To make this bit of digital art, I started playing with a poor exposure, nighttime photo image for my 'canvas', adding ornamental color and shapes using digital 'paint' tools.

I rarely doctor photos except to adjust contrast and brightness. The few times I have, it's been to produce something that is obviously manipulated art, such as the above.

I was reading about James Whistler tonight (the painter of what's popularly known as Whistler's Mother) and learned he experienced art as music, and used terms such as 'nocturnes', 'harmony', and 'symphony' to describe his work.

I also ran into the artist Edouard Manet on Wiki, and stumbled upon his sketch of Edgar Allen Poe's poetic raven.

I read about compasses, both the magnetic kind to indicate direction and the mechanical kind (two-pronged tool with a point and an attached pencil) used for drawing circles, arcs and maps. The former points out actual direction, like a pocket compass for hikers. The latter may be used to indicate orientation in a map or drawing, and is popular as a symbol, perhaps most familiarly, the Freemason emblem.

I struggled as I have since a schoolgirl with the differences between the different kinds of 'north', including true north, magnetic north, and the celestial north.

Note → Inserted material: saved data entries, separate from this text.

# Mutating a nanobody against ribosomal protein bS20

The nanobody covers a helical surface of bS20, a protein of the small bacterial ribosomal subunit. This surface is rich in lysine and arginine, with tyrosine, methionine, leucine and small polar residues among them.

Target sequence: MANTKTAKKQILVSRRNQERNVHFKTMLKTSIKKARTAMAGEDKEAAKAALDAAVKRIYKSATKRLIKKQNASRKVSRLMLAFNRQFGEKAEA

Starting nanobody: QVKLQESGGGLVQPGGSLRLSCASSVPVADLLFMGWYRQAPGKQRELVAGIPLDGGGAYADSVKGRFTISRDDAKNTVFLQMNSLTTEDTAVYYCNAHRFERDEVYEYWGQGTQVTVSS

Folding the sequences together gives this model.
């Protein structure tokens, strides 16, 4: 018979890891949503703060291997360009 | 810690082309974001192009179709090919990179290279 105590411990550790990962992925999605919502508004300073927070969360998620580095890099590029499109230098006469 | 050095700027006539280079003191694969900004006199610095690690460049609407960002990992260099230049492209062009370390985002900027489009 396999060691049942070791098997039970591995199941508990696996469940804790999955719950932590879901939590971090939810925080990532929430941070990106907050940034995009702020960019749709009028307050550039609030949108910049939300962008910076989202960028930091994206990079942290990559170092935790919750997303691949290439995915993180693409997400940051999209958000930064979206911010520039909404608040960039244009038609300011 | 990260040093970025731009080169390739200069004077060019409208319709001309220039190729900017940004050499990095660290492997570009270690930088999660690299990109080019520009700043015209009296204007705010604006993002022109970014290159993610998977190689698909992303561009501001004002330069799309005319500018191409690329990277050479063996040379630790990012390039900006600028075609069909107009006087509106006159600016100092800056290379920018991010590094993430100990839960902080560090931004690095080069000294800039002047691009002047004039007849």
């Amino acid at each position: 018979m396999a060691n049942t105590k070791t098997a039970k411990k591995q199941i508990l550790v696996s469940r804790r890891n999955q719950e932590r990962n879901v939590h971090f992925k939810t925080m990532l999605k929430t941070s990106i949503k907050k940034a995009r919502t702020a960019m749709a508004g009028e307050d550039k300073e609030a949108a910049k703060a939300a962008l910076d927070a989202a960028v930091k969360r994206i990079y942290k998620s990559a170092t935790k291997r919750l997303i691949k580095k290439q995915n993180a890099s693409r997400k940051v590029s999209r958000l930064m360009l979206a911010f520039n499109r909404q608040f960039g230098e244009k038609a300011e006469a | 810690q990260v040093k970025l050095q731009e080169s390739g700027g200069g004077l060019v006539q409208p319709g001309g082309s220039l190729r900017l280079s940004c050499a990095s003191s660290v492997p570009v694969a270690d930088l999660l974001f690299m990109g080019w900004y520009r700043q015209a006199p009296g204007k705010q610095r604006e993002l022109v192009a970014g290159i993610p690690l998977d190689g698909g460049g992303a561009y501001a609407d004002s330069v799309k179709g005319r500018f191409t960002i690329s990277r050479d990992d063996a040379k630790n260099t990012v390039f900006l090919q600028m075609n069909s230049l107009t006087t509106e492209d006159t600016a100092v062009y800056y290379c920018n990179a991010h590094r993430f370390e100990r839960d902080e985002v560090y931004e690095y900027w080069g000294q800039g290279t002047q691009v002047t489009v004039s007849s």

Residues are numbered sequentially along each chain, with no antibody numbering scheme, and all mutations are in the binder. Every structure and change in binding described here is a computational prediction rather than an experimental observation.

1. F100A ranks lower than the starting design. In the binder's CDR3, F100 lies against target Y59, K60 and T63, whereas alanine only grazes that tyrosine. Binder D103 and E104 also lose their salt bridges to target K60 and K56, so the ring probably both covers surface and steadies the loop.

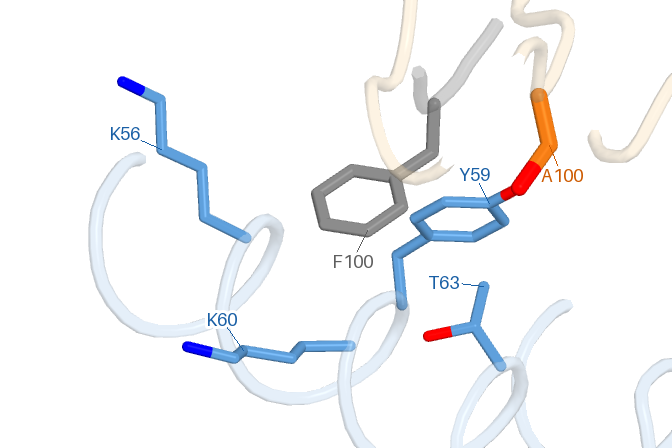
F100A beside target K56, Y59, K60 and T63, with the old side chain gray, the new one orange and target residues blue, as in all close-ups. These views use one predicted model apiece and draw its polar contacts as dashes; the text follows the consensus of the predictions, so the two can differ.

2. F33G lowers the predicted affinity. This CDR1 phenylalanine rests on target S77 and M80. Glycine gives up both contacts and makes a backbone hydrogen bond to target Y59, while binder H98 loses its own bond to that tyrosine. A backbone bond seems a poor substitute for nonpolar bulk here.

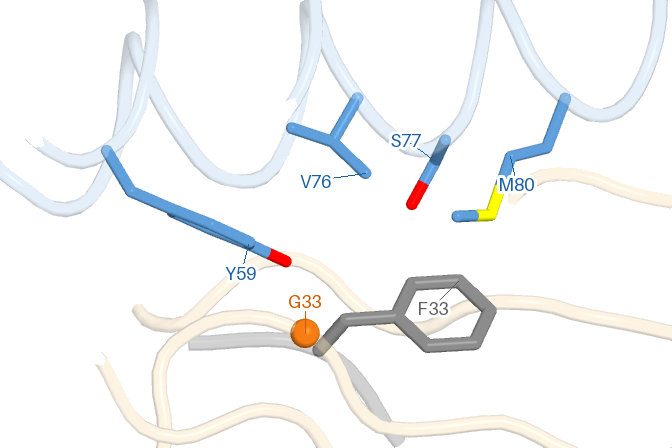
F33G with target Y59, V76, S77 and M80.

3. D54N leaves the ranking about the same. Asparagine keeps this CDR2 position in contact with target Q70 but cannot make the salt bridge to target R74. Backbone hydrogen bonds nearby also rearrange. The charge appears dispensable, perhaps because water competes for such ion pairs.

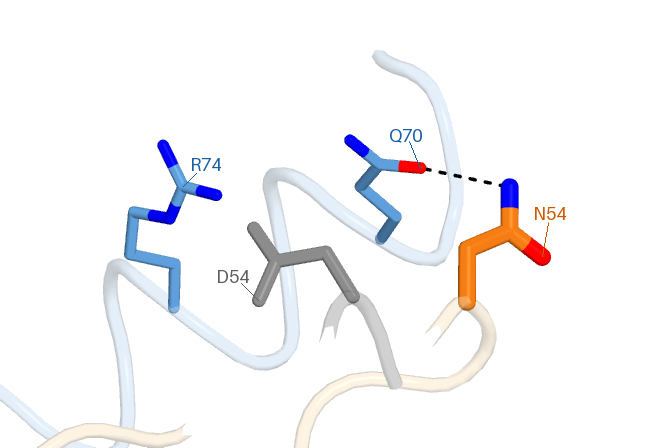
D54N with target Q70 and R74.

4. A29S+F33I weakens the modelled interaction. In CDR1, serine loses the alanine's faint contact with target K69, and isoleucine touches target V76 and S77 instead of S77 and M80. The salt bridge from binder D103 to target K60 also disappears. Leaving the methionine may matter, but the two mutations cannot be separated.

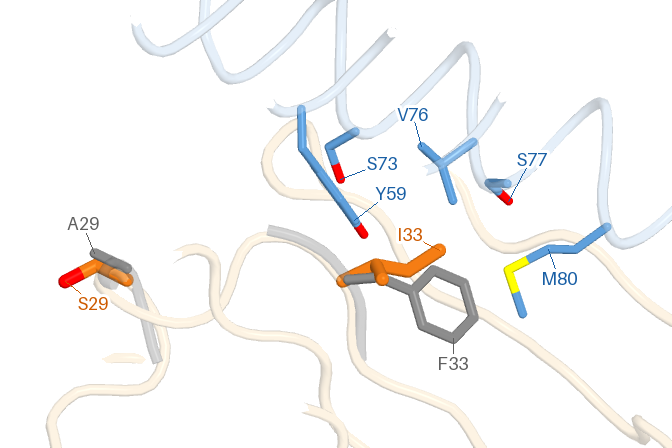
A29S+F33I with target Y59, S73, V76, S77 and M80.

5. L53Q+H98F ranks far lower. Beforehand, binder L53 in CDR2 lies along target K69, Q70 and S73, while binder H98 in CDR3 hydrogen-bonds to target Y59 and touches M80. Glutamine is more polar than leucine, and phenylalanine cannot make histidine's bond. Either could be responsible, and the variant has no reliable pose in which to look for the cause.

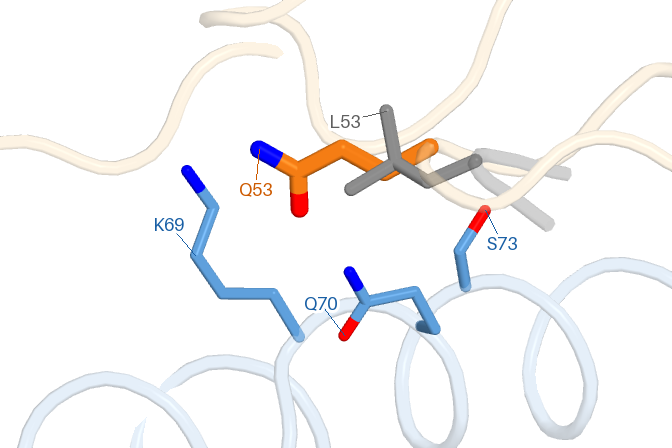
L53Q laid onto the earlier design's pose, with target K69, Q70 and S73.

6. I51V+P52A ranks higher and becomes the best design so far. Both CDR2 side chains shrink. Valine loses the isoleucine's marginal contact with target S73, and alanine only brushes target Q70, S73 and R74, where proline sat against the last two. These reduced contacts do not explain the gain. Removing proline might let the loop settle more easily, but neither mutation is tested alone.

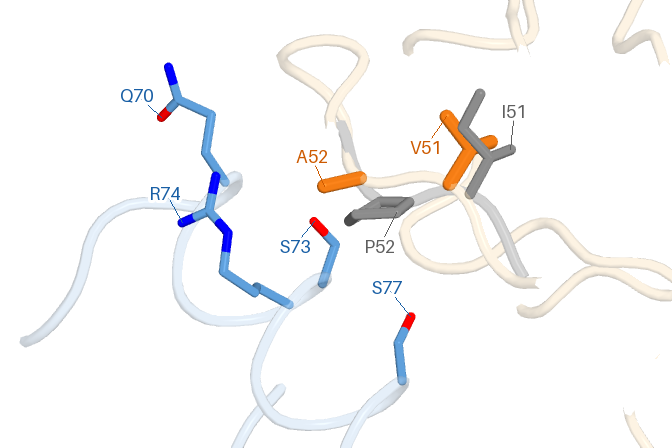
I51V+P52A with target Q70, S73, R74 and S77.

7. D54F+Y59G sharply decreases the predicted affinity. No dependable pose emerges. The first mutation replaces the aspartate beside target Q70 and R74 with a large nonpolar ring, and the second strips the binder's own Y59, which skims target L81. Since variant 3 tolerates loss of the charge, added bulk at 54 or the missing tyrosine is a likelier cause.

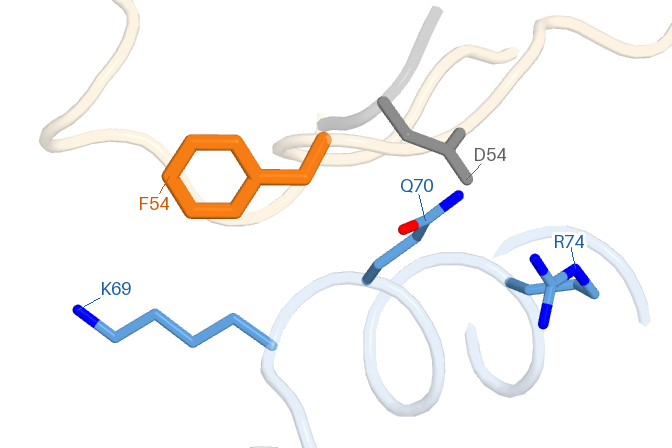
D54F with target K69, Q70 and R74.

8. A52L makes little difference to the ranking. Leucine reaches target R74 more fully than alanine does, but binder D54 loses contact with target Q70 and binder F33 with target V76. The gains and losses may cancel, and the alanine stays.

GPS north has been added to the fray. There should be a simple way to discriminate among them, but the comparisons always seem a little garbled to me, and I get fuzzy-brained.

Looking for photos to post, I came upon the one above that I played with some time back. I don't know why I wrote macadam on it, except that it's an interesting sounding word. I knew the word had something to do with paved surfaces, but nothing more than that and so I looked it up tonight. I was surprised to find it's pronounced Mac-Adam and not Mac-a-damn. It makes sense since a man named John Loudon McAdam invented this road-making process. For road-making, he insisted on the use of small rocks of relatively equal size, best achieved in his era (early 1800s) with hammer applied to stone. Finally, I learned that Tarmac is short for Tarmacadam which was coined when tar was added to the process and ingredients for creating macadam. Both are sometimes used inaccurately out of custom to describe more modern asphalt paved surfaces.